Dig Baton Rouge

Stay Gold: Baton Rouge Gallery celebrates 50 years

It’s a year of celebration for Baton Rouge Gallery, a BREC facility, as this year marks the 50th anniversary of the gallery’s creation back in 1966.
BRG Executive Director Jason Andreason said it was an extraordinary milestone to reach for the gallery.
“It’s a neat thing when it first started in the context of it,” Andreason said. “It’s really kind of amazing that it’s still around and stronger than when it started.”
It all began as an idea between eight artists, including Jim Jeansonne, Don Thornton, Russell Guirl, Fred Packard, Edward Pramuk, James Burke, Bob Wiggs and John Goodheart, who were looking for a place where they could exhibit their work. At the time, the cooperative gallery was known as Unit 8 Gallery and had the goal of bringing contemporary art into the focus, rather than the traditional art that was housed in other galleries and museums at the time.
“For my colleagues and me there was no place for us to show the work we were doing,” Pramuk said. “We felt we really need to open the door here.”
Pramuk is quoted as saying it was a 50/50 shot their concept would even work, and according to Andreason, when the gallery first started, there were other galleries and similar organizations in the country that had folded up shop and closed over the years.
“Fifty years later, here we are with 50 artist members and cultural programming, so it’s an interesting thing that the gallery survived and grew when others didn’t,” Andreason said.
What contributes to the survival of the gallery are the artist members, according to Andreason.
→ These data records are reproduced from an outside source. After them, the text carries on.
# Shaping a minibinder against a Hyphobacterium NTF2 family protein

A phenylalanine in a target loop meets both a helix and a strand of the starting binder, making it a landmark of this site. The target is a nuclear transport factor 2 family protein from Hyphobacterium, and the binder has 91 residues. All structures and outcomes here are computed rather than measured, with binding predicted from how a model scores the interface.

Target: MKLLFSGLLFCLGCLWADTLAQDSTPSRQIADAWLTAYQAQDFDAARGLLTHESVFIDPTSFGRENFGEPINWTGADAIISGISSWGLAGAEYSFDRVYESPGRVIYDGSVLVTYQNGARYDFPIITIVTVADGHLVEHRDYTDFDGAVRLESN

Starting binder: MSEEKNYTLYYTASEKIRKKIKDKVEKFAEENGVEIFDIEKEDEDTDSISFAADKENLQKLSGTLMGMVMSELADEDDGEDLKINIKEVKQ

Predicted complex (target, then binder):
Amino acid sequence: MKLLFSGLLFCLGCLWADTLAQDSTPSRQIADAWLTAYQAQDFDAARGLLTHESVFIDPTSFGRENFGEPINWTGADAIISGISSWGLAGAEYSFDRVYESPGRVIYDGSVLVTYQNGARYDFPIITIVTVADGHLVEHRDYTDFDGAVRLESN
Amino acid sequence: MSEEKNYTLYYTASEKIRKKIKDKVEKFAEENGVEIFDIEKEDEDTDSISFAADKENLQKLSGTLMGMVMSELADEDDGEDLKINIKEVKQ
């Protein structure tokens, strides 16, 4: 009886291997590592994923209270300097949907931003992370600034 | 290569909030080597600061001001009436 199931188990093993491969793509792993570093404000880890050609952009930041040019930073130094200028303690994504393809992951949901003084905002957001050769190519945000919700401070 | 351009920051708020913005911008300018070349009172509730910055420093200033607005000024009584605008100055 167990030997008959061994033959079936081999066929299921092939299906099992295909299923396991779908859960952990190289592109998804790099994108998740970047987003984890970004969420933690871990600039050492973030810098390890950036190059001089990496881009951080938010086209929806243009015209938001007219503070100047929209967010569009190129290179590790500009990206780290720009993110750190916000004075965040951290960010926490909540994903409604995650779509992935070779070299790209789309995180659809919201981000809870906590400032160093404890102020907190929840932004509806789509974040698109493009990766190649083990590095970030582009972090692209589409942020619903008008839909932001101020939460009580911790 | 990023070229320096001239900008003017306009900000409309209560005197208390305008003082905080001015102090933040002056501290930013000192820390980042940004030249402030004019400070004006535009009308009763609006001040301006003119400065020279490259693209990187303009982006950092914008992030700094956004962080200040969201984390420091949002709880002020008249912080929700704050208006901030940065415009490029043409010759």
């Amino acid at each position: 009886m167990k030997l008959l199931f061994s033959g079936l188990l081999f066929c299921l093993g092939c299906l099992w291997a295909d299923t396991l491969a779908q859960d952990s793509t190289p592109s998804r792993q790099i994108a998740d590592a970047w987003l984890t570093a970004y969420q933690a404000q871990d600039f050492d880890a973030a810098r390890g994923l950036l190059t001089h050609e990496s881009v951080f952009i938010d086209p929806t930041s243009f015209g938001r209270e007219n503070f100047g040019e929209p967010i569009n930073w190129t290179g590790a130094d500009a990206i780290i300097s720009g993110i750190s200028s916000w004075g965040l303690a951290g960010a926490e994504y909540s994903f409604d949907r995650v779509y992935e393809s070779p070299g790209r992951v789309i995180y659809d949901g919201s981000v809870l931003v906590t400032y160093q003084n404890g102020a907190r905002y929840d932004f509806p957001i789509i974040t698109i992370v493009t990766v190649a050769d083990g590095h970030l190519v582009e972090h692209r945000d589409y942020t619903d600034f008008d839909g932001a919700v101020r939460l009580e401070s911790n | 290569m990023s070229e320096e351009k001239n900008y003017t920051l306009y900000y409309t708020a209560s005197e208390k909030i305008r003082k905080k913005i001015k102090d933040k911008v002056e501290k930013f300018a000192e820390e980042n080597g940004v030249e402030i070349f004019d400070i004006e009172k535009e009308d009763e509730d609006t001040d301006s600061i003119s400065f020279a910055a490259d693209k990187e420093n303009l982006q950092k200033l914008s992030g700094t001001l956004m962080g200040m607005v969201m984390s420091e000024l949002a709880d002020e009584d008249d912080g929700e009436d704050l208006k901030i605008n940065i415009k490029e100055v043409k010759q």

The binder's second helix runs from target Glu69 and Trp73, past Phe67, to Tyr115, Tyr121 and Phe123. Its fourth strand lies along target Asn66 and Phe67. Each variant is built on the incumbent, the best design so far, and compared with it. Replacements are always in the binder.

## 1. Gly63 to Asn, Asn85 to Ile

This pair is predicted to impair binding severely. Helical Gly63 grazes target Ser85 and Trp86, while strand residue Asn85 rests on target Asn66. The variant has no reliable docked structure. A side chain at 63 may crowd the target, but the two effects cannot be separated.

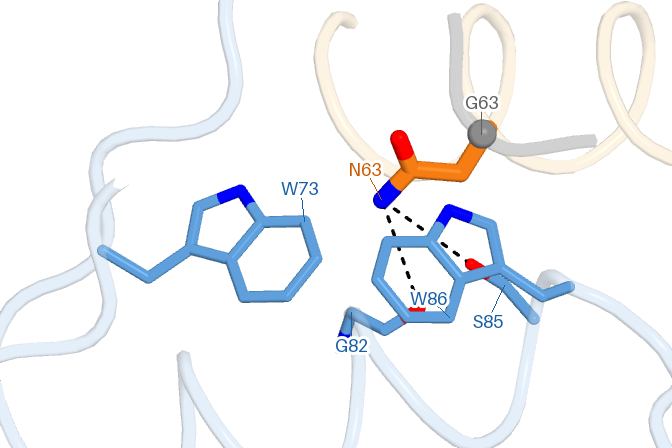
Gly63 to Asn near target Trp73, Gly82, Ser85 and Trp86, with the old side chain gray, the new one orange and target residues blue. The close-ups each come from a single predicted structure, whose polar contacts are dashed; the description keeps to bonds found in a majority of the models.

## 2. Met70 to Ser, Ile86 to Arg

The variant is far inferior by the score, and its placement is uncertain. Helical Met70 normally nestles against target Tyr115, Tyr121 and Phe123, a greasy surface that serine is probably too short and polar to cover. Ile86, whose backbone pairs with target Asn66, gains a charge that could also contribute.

“Ever since the beginning of the gallery, the artists were really the driving force of it,” Andreason said. “In the early days, they were the ones that set the schedule, they were the ones that opened the door every day, they were the ones who hung the shows. Even over time as the gallery started to have a staff and introduce programming in addition to the exhibitions, it was the artist members who moved things along.”
The gallery is a truly artist-driven organization at every level with even the by-laws including that a third of the board of members must be artists.
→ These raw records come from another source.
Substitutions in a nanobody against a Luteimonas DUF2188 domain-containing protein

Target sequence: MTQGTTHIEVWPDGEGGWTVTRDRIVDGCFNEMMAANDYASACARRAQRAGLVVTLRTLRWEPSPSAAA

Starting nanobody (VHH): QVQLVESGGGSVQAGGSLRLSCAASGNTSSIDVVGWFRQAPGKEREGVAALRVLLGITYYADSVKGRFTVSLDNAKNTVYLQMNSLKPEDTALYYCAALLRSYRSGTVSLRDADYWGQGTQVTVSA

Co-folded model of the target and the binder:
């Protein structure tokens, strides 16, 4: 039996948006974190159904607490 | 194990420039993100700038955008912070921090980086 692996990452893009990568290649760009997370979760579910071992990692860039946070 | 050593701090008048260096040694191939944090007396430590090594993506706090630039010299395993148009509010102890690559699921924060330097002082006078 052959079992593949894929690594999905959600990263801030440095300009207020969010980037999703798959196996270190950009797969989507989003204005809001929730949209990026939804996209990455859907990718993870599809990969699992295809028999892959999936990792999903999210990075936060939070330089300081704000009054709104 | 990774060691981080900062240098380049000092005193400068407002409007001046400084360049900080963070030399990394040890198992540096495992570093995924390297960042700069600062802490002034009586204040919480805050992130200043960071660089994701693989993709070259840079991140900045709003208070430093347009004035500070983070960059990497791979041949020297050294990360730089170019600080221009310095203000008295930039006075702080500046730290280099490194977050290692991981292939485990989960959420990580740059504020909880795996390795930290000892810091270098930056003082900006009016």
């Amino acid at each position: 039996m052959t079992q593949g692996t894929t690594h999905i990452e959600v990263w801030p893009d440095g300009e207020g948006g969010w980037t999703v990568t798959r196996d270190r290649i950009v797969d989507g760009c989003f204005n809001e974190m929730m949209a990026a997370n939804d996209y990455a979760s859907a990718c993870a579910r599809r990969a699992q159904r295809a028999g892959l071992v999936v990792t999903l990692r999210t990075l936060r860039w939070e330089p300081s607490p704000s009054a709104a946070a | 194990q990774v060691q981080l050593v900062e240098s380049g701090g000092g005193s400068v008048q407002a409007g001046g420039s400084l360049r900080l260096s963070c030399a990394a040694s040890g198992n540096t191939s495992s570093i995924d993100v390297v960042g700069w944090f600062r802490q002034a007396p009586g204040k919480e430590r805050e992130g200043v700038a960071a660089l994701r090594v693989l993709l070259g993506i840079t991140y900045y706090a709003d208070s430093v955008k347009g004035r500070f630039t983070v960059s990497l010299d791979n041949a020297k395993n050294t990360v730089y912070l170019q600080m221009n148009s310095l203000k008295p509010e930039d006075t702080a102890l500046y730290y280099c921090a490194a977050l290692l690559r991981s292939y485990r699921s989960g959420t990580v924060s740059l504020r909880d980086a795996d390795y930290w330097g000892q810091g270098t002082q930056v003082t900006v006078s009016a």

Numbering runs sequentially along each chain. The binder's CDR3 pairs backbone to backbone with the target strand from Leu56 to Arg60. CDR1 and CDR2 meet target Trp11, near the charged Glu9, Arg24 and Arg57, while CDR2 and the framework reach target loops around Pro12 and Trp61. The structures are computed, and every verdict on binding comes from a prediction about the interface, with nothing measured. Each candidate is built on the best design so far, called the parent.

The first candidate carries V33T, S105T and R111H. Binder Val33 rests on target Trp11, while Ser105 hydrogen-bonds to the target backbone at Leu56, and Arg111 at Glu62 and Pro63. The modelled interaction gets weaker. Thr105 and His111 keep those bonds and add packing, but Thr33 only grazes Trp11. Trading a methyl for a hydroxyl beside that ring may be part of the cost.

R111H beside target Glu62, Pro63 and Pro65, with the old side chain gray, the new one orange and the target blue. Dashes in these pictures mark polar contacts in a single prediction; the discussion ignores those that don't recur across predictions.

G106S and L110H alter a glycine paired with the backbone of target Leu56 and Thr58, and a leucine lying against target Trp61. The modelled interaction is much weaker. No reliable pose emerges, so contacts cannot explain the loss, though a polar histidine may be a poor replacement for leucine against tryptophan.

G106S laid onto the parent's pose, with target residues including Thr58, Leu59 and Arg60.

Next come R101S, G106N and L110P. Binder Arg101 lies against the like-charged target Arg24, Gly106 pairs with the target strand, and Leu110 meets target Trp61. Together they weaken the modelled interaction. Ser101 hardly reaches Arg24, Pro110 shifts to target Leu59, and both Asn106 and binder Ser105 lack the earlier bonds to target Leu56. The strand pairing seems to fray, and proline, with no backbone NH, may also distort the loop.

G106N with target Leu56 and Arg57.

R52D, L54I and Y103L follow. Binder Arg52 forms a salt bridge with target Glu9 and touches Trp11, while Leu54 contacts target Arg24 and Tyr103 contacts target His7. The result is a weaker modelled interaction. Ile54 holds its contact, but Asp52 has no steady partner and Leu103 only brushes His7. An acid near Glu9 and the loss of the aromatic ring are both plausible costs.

In 1984, BRG entered into a cooperative endeavor agreement with BREC, the parks and recreation department of East Baton Rouge Parish, where the gallery would relocate to its current home in City Park. The two organizations have partnered together ever since, intent on bringing quality art to the community.
“The gallery was very lucky to find a partner in BREC that allowed us to have the venue we have called home for the last 30 years. Having that kind of support from the Parks Department and for any kind of public entity means a lot, and having a place you can call home consistently for 30 years that doesn’t hurt your chances not to stick around, but also to grow,” Andreason said.
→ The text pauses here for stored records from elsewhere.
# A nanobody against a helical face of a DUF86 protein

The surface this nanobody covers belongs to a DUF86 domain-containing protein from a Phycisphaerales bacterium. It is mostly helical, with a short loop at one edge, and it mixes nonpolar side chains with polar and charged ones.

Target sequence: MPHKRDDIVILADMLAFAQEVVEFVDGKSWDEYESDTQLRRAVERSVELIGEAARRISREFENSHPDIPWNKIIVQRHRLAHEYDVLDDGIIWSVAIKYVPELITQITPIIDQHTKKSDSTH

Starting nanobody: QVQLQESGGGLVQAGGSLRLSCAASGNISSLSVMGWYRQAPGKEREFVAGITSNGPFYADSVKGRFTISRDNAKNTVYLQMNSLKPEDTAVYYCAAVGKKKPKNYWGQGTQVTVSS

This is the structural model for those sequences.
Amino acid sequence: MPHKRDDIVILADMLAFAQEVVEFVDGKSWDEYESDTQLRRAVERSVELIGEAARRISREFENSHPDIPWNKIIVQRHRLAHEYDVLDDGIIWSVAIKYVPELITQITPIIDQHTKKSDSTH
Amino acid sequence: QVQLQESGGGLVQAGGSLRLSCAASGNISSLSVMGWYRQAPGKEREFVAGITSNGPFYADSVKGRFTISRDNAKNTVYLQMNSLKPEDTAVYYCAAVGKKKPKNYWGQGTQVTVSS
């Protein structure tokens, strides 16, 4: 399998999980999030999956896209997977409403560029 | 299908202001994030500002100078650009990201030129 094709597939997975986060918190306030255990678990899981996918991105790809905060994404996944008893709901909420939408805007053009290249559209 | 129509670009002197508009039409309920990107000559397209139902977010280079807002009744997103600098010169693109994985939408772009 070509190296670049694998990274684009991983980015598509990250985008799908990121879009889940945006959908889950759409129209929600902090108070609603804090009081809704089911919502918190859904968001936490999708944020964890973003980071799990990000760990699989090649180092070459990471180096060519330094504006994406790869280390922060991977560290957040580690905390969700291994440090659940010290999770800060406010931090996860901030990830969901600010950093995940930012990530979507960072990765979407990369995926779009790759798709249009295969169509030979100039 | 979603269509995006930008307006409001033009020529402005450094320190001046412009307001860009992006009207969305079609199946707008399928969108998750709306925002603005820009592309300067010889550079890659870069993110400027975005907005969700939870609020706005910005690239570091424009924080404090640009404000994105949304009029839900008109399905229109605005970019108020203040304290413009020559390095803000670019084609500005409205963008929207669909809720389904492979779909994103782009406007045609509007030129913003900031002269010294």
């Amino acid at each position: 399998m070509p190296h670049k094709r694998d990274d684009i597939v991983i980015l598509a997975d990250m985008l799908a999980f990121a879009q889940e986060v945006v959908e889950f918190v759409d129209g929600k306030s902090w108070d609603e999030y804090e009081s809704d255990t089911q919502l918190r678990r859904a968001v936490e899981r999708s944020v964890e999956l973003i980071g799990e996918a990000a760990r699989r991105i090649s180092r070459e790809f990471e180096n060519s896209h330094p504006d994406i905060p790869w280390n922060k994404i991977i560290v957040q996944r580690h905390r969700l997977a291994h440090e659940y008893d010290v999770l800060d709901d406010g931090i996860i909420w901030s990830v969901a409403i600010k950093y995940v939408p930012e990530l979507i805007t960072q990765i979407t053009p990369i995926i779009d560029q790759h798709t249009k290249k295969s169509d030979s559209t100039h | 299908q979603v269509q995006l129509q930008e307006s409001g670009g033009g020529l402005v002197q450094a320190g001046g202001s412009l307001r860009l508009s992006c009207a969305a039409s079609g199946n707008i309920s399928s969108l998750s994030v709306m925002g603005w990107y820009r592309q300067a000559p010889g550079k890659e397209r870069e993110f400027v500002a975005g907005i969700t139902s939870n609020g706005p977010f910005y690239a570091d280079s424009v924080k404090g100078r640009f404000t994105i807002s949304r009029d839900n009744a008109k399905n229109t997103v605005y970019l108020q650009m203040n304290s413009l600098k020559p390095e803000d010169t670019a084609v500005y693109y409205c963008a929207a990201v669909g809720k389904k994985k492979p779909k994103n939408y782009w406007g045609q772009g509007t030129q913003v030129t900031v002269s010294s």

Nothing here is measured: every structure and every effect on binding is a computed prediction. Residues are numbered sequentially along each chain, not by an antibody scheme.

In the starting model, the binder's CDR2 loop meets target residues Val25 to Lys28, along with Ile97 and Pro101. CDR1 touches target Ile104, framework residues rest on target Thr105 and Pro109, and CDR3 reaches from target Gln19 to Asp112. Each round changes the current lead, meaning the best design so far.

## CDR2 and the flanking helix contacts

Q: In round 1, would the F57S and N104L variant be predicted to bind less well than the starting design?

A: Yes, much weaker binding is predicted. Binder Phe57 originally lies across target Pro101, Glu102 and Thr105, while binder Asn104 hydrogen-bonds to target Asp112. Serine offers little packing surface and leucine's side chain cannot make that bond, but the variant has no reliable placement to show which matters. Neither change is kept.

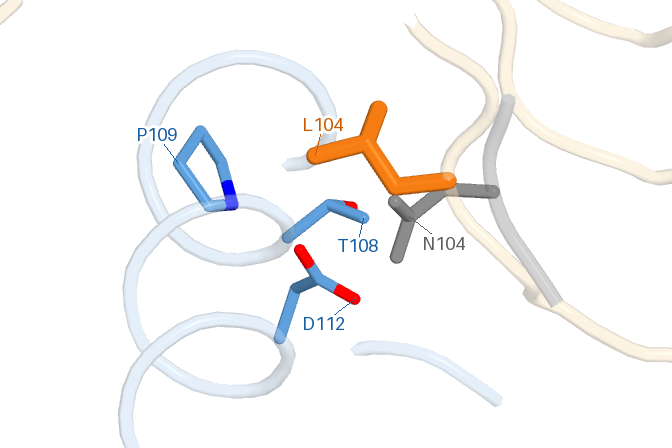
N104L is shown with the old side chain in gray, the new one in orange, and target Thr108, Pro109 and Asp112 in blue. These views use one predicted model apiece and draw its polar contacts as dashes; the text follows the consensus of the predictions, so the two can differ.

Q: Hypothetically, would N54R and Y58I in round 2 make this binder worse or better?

The building which houses the gallery was originally built in the ‘20s as a pool house, and the area behind the gallery used to be the site for a public pool that eventually closed.
“The pool house had remained largely unused, and the gallery needed a physical venue,” Andreason said. “BREC did some things to fix it up, the gallery did some fundraising, and the gallery has been here ever since, 32 years later.”
The gallery is no stranger to being housed in unique spaces. When the gallery was first formed, it called different venues home, bouncing around in places in downtown Baton Rouge, including an empty doctor’s office where the examination rooms were turned into gallery wall space.
Another element that contributes to the gallery lasting for half a century is its availability as a gathering space, according to Andreason.
“The gallery is here, open to the public six days a week,” Andreason said. “It’s always offering new exhibitions primarily from local artists who live in this area. Sometimes people come in, and people didn’t realize the gallery was here. They were just walking around the park and then come into the building and have a 20-minute experience with the art. It’s a place that’s here for people.”
The BRG has a few special events planned to celebrate the 50th anniversary of the gallery’s creation. Currently, the gallery is putting on a greatest hits version of the popular Movies and Music on the Lawn series by revisiting popular films and bands from the programming’s history.
“Movies and Music on the Lawn has been part of the gallery for 18 years now, so it’s certainly engrained itself in part of what the gallery does and what people experience the gallery as,” Andreason said. “So it made sense to bring in that historical celebration into the program as well.”
Throughout the year, BRG is also hosting special exhibitions in which all the artists work together using the same topic. Some of the topics explored early this year were food and the relationship between visual art and the written word. There will be two more similar shows, including stages of human life in September and different types of media in December.
“It was just a way to infuse something different into a really special year,” Andreason said.
For this month, the gallery will be hosting a special exhibition entitled 50/50, a play on Pramuk’s quote will serve as the big anniversary exhibition. The show will include works from the founders of the gallery, as well as works from current and former artist members, giving a nod to where the gallery is and where it will lead. The opening reception will be held on July 6.

Photo courtesy of Baton Rouge Gallery.